Predicting Car Mileage Using Machine Learning
This article explores if car year of manufacture and weight are good predictors of mileage of an automobile.
Purpose of ML Model
Predict the car mileage per gallon based on features like weight and year of manufacture. KNN (K-Nearest Neighbor) regression model is being used.
About the Dataset
Auto dataset available in R, ISLR package was used for this analysis. 392 observations of cars with 9 attributes as follows
mpg : miles per gallon
cylinders : number of cylinders between 4 to 8
displacement : in cubic inches
horsepower : engine horsepower
weight : in pounds
acceleration : time to accelerate 0 to 60 miles in seconds
year : model year
origin: origin of car as American (1), European (2) or Japanese (3)
name : vehicle name
- Divide dataset into train and test sets, 65% and 35% approximately.

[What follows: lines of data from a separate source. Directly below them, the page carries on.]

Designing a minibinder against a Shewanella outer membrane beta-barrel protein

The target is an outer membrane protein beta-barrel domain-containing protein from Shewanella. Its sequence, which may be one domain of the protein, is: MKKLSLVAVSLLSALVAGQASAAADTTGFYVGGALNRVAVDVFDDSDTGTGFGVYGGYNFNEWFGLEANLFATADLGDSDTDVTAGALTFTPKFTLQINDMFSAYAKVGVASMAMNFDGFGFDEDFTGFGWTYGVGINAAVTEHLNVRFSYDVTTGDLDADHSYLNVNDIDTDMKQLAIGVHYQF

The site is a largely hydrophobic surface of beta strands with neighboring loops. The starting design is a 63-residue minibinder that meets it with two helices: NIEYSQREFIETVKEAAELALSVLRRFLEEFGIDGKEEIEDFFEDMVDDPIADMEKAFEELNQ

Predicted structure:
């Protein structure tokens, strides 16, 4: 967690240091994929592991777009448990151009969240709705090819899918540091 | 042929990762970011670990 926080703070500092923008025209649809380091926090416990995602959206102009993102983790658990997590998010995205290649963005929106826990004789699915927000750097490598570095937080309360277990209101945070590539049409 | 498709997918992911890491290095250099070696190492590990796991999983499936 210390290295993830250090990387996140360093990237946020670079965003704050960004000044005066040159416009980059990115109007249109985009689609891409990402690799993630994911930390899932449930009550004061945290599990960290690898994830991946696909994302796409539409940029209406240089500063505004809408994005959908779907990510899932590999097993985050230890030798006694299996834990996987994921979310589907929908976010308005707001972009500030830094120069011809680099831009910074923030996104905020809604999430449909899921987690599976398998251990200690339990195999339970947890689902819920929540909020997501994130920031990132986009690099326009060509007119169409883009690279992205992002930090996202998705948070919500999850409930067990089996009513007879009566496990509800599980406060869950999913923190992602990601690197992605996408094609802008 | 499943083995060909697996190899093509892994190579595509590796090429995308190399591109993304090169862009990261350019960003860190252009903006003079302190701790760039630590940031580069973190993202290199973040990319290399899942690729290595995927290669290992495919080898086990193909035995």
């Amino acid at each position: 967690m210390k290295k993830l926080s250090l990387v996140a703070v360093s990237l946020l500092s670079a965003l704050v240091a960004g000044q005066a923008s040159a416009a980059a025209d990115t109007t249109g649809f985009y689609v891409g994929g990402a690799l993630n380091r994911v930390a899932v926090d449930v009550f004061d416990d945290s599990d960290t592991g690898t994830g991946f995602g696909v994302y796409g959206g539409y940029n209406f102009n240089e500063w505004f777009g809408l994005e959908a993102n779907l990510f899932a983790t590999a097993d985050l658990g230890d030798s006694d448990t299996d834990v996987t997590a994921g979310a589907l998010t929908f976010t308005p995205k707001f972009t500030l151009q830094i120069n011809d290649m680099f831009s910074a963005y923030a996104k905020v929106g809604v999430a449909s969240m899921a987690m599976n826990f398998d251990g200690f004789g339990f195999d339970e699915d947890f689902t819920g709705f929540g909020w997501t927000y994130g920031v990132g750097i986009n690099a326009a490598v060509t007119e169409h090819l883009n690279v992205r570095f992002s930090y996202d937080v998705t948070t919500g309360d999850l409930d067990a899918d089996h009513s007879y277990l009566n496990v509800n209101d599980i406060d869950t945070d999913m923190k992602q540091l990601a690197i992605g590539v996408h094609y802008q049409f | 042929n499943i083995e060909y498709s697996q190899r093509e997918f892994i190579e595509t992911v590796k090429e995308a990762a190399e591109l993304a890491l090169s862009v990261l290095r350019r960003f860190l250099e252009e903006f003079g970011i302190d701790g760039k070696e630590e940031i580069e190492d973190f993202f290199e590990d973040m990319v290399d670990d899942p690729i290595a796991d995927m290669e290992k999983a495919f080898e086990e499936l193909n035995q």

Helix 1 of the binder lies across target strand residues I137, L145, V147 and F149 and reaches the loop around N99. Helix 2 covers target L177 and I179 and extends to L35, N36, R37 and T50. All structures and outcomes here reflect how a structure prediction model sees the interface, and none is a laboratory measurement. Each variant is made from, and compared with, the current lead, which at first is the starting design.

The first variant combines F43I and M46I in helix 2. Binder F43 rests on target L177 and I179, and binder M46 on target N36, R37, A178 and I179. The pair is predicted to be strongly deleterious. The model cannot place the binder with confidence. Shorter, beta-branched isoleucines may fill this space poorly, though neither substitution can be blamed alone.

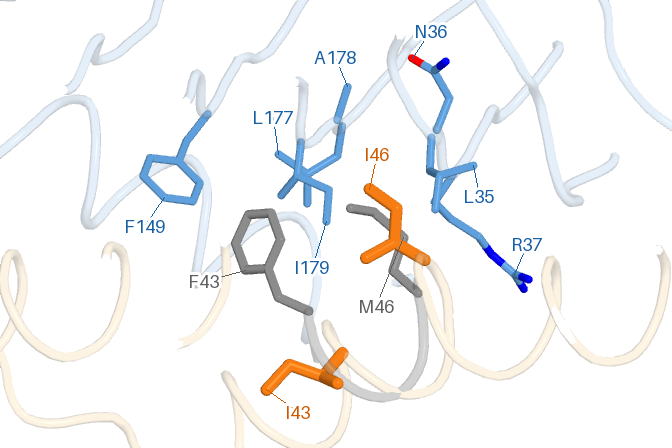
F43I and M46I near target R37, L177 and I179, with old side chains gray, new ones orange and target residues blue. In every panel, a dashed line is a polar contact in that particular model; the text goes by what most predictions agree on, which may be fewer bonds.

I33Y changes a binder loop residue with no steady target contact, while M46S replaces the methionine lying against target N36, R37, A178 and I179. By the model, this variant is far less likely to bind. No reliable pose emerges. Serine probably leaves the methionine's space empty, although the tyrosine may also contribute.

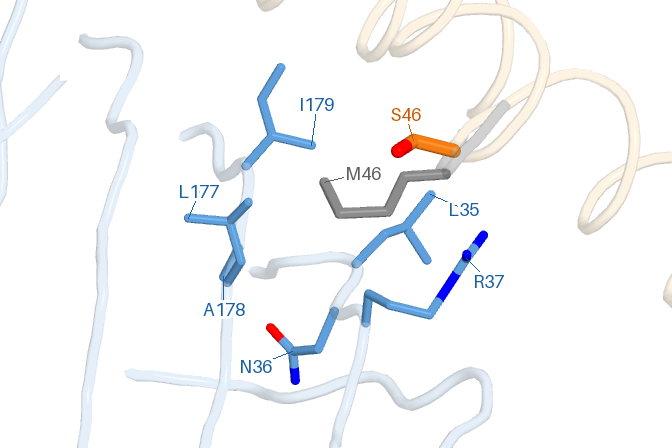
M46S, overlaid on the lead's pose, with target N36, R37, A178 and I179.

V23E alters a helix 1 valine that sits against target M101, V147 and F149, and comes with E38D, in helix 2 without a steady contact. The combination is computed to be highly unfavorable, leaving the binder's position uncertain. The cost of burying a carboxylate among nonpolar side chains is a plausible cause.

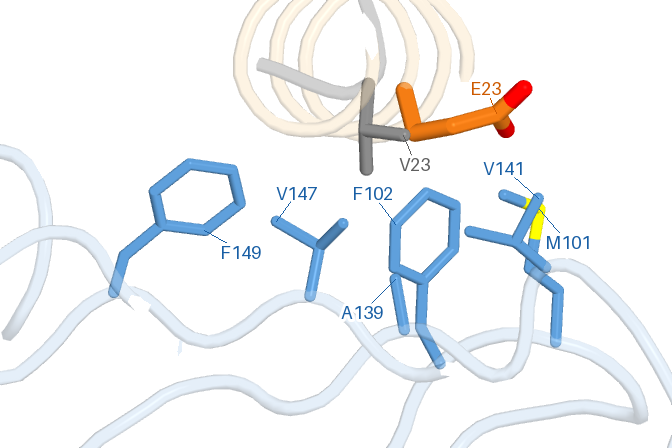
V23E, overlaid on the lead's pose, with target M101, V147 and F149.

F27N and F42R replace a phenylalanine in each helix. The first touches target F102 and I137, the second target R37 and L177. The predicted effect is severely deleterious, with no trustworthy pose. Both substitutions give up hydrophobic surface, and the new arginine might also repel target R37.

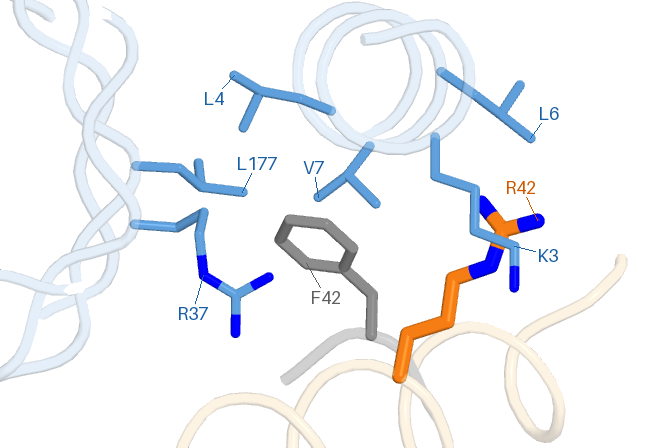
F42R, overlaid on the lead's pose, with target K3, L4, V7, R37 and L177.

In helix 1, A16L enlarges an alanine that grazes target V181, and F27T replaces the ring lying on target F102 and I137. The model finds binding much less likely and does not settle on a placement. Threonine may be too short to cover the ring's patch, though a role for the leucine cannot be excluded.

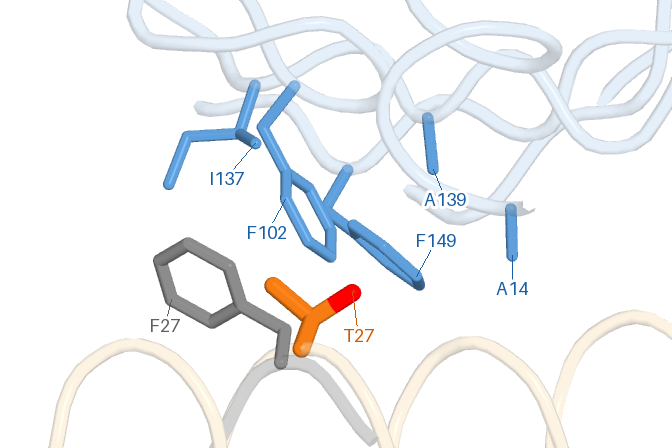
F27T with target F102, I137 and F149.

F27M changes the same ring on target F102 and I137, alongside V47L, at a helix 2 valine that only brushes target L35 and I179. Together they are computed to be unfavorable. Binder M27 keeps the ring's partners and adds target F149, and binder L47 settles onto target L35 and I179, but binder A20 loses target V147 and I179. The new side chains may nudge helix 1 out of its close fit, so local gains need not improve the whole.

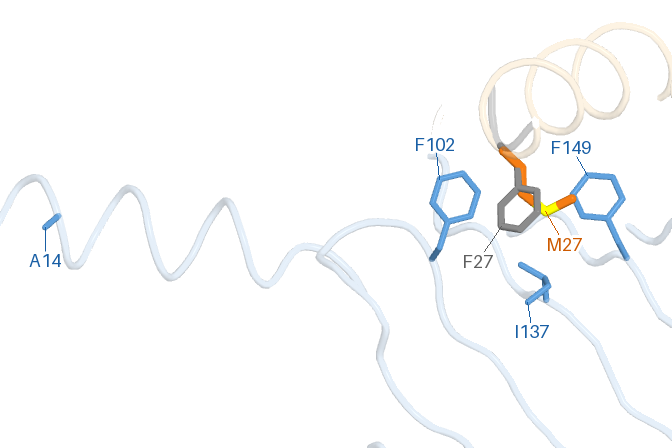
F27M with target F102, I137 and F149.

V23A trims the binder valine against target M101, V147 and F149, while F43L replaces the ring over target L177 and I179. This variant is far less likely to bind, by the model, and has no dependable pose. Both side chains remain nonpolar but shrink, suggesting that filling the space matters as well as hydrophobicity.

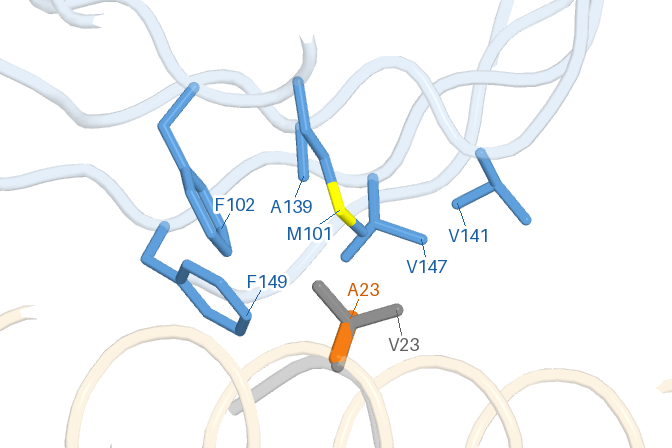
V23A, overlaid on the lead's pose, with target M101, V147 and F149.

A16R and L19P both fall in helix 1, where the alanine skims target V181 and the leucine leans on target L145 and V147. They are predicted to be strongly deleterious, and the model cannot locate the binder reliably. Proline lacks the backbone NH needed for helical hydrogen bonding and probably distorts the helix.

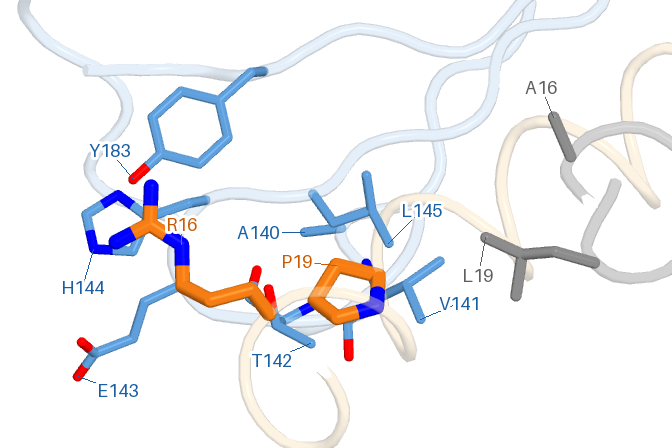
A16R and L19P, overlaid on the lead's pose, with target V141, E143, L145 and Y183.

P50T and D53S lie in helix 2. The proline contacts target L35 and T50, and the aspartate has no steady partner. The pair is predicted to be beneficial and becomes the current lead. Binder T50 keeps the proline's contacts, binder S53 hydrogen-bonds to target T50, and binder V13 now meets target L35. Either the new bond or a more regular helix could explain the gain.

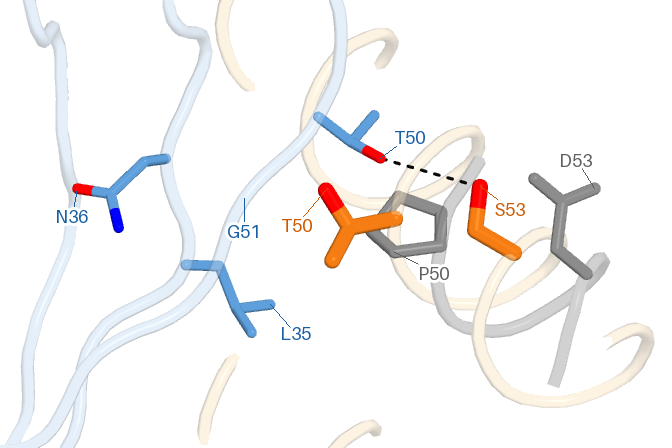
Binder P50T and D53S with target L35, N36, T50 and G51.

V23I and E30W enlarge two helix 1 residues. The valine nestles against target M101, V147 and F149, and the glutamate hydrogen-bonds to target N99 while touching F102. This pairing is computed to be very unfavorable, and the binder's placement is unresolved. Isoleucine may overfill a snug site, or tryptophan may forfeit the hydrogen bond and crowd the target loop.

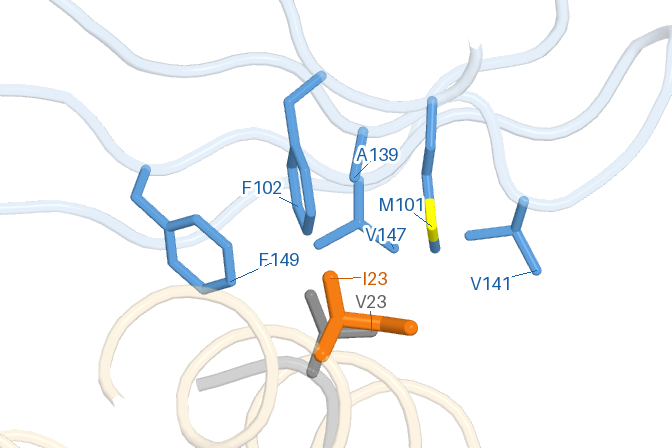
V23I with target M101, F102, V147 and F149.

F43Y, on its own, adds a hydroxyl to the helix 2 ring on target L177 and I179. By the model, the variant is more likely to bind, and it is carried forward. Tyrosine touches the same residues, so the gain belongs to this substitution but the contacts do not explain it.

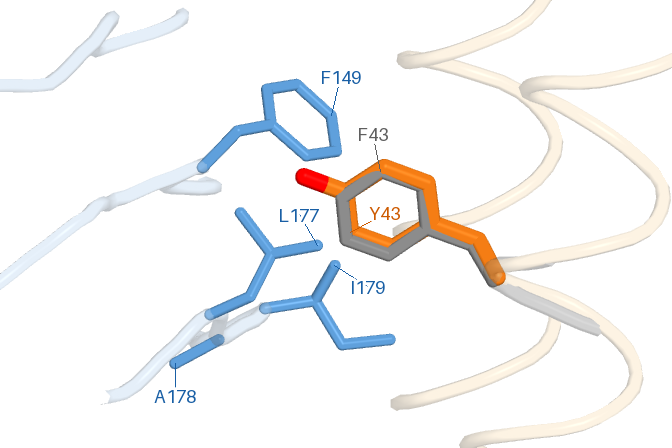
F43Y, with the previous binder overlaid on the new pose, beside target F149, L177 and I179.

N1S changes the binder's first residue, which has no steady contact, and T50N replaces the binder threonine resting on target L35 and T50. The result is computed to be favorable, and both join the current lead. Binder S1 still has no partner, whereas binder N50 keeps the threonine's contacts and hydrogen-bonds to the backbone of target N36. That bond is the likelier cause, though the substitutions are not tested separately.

- Scale weight and year columns of the test set, as standard deviations are different.
- Standardize the test set columns based on the original mean and standard deviation of the training set.
- Ran KNN regression with k-value of 1. This resulted in a MSE of 15.25
- Applied 10-fold cross validation, KNN regression for 50 k-values and computed mean squared error.
A k-value of 17 was chosen since it has the lowest MSE of 9.05. Larger k-value would mean low variance model.